Los Angeles, c. 1969. Photograph by Mr Bruce McBroom/mptv.com
Mr F Scott Fitzgerald opined that there are no second acts in American life, but Mr Hopper didn’t appear to get the memo; after sobering up in the mid-1980s, he went on to play some of his most celebrated roles, including the mad bomber taunting Mr Keanu Reeves in Speed, and the gas mask-clad sexual psychopath Frank Booth in Mr David Lynch’s Blue Velvet (he telephoned Mr Lynch to demand the part, saying, alarmingly even for Mr Hopper, “I am Frank Booth”). As Frank, Mr Hopper wore Western-style shirts with silver collar points, and Mr Hopper was faithful to his patented bad-seed-son-of-the-cattle-baron look throughout his life, explaining that “all my Kansas uncles and grand-uncles, when they made it, they got a Stetson”. Mr Hopper became a regular patron of Nudie’s, North Hollywood’s renowned cowboy tailor, and once wore a white Stetson to the Academy Awards, prompting his erstwhile father-in-law, Mr Henry Fonda, to opine that he should be “spanked” for his effrontery.
Get the look
ALWAYS SNAP, CRACKLE, AND POP

“Snap, Crackle…”, self-portrait, Los Angeles, 1963. © Dennis Hopper, Courtesy of The Hopper Art Trust
It was Mr James Dean who suggested that Mr Hopper should start taking photographs, and “to look at the world through a frame”, advice Mr Hopper seized on with gusto.
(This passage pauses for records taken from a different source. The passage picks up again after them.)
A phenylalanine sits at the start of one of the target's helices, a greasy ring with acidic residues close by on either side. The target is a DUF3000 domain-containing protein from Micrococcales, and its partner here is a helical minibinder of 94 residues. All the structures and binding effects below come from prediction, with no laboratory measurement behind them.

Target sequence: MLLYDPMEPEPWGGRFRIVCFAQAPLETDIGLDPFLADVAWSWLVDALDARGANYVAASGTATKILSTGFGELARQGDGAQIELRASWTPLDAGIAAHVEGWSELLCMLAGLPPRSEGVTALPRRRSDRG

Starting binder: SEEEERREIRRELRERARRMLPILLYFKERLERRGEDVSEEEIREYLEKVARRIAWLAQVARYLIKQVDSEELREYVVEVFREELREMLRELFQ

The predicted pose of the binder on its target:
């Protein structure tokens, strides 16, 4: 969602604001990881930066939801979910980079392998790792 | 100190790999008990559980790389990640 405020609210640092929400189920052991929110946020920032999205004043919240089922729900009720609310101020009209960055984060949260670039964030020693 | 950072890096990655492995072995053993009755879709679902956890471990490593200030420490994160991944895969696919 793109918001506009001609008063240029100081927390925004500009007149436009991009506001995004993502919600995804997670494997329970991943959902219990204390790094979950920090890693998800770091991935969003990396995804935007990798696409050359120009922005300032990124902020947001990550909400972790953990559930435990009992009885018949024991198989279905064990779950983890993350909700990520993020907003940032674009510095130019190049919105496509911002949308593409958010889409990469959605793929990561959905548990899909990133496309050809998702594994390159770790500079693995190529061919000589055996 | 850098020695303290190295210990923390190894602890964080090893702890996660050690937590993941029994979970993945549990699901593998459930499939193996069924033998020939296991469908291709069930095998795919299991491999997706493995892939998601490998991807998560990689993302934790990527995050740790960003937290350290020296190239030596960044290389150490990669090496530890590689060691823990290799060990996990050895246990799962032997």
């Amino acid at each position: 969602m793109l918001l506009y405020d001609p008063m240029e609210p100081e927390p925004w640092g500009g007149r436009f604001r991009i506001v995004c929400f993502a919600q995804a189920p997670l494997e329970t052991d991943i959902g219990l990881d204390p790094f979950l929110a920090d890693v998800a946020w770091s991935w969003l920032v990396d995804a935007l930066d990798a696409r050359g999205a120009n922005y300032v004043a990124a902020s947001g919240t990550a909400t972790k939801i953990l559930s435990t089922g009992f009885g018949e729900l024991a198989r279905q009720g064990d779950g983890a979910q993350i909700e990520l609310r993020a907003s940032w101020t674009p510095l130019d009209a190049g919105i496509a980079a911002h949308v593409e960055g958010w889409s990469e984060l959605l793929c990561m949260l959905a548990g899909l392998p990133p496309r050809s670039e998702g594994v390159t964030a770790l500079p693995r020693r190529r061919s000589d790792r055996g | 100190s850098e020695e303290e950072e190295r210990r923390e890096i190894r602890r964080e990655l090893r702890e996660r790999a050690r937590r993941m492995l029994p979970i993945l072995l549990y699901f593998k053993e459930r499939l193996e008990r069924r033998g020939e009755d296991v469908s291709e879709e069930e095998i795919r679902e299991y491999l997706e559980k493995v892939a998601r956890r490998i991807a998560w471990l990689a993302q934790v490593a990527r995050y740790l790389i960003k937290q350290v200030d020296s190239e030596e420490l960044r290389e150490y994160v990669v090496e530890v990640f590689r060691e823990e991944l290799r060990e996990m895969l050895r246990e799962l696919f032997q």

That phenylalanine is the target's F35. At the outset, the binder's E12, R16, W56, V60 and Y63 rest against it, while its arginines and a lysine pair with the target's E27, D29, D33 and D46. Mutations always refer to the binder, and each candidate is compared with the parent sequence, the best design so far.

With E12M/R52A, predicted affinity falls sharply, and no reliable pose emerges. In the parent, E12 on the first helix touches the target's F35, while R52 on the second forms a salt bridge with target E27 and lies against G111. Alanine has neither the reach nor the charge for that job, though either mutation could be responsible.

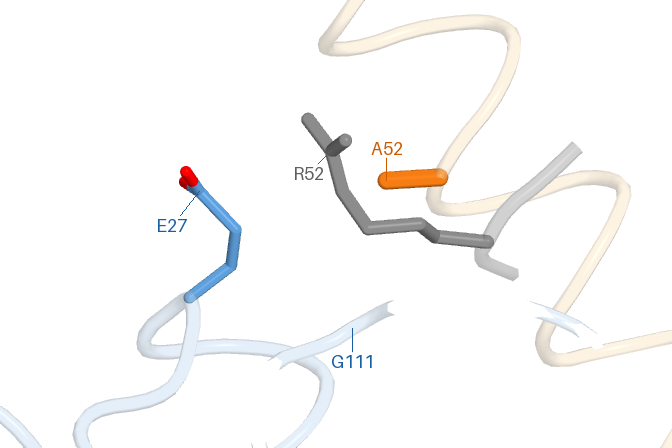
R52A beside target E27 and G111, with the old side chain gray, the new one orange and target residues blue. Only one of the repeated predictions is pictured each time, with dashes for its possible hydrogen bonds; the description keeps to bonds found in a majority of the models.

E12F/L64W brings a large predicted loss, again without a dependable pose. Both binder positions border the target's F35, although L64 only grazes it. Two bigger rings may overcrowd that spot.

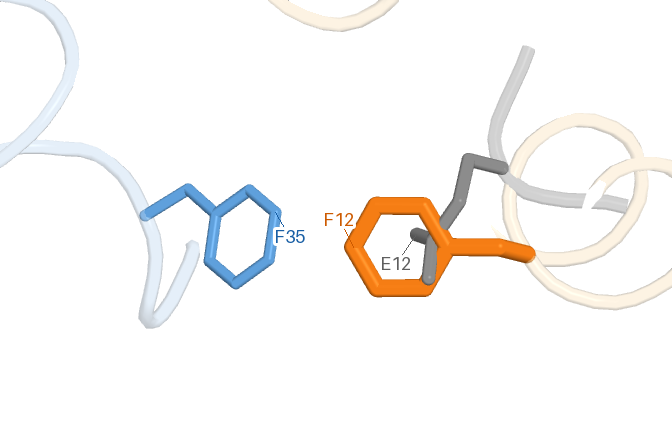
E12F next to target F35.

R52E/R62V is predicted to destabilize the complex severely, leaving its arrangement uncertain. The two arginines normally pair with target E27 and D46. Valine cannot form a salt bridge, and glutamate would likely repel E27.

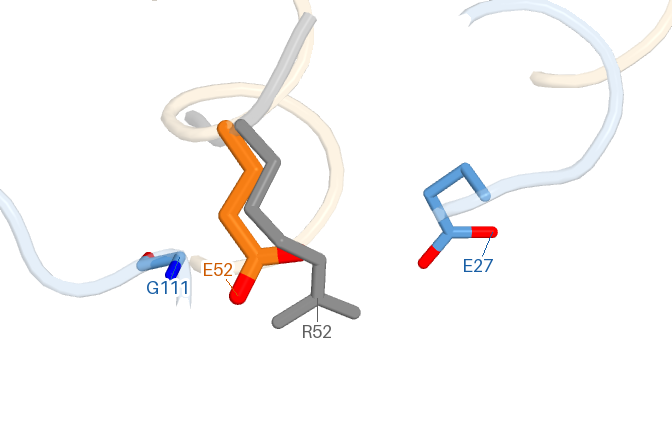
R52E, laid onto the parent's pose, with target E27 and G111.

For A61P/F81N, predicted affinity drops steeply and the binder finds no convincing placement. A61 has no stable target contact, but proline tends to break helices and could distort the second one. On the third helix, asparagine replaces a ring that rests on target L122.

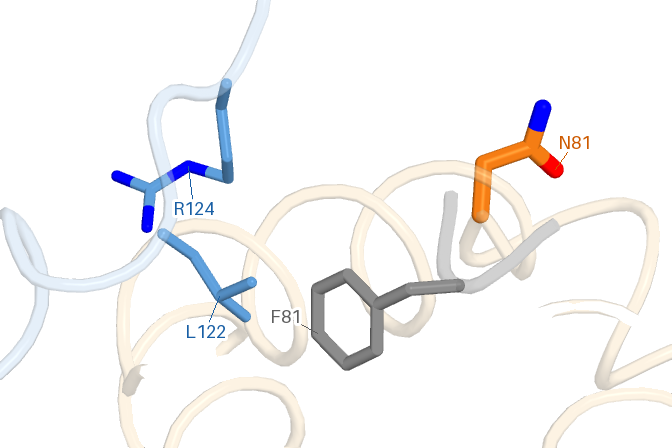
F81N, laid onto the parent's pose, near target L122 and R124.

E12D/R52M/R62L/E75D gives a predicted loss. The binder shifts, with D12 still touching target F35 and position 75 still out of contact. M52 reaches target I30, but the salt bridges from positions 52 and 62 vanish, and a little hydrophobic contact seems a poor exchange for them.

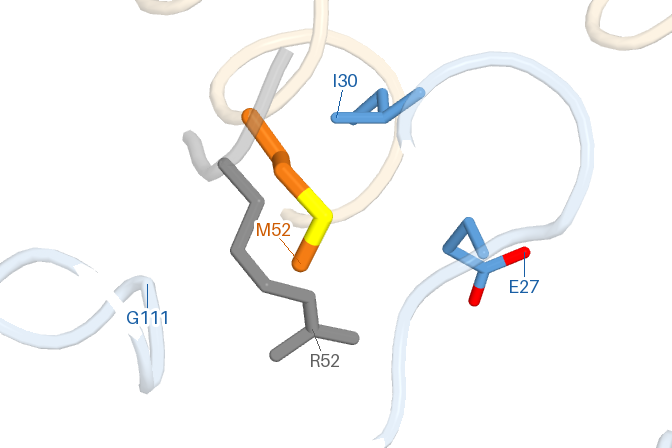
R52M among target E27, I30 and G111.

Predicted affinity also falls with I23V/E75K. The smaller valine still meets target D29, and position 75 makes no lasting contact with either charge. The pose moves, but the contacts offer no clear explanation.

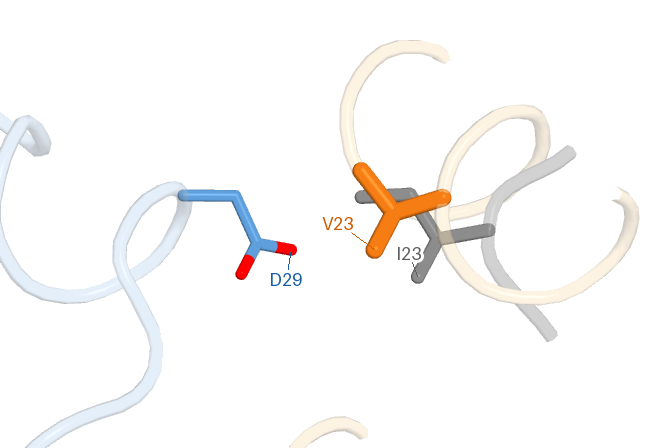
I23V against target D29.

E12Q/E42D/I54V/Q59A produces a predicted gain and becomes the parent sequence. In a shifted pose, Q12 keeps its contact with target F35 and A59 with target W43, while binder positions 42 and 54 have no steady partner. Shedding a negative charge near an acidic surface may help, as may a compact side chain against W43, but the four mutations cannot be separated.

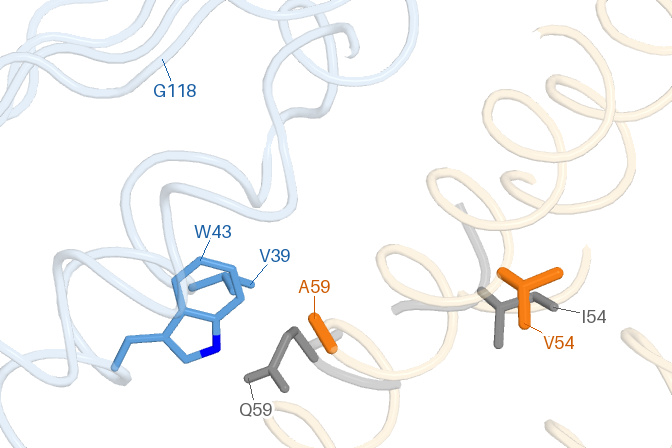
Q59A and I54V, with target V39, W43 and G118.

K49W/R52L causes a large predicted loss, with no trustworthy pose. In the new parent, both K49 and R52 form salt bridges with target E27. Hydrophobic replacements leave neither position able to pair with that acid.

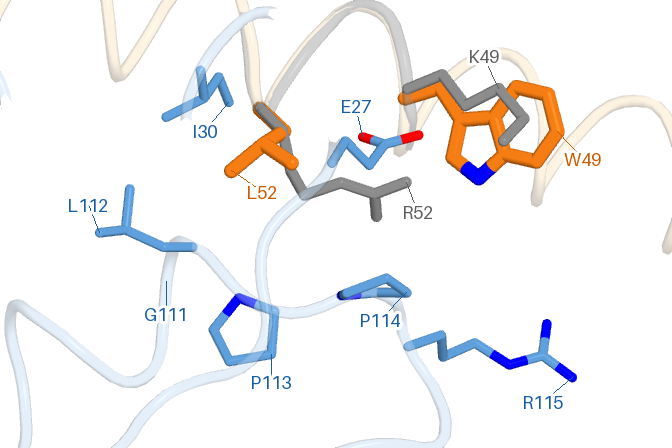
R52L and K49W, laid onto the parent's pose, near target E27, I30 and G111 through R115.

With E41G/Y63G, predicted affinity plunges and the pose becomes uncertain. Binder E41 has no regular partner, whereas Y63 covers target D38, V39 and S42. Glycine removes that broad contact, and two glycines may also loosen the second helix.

Between 1961 and 1967, he shot around 10,000 images, using high-speed black-and-white film for immediacy, shooting only in natural light and, as Mr Dean also counselled, choosing to “never crop, but use the still full frame”. Mr Hopper himself wrote that “I started at 18 taking pictures, I stopped at 31... I never made a cent from these photographs… but they kept me alive.” Mr Ed Ruscha calls Mr Hopper’s portfolio “a virtual dictionary of the city of Los Angeles”. Alongside capturing his friends and fellow luminaries (Mr Paul Newman, Ms Jane Fonda), Mr Hopper also turned his lens on himself, defining his image down the decades, “a strange blend of psychic volatility and explosive potential mixed with formal, polite, almost tranquil gentility,” as Mr Glenn O’Brien has it, and which can be seen in this self-portrait from 1963, in which a soft wool blazer and button-down overshirt fail to dampen Mr Hopper’s tumble-dried fervour.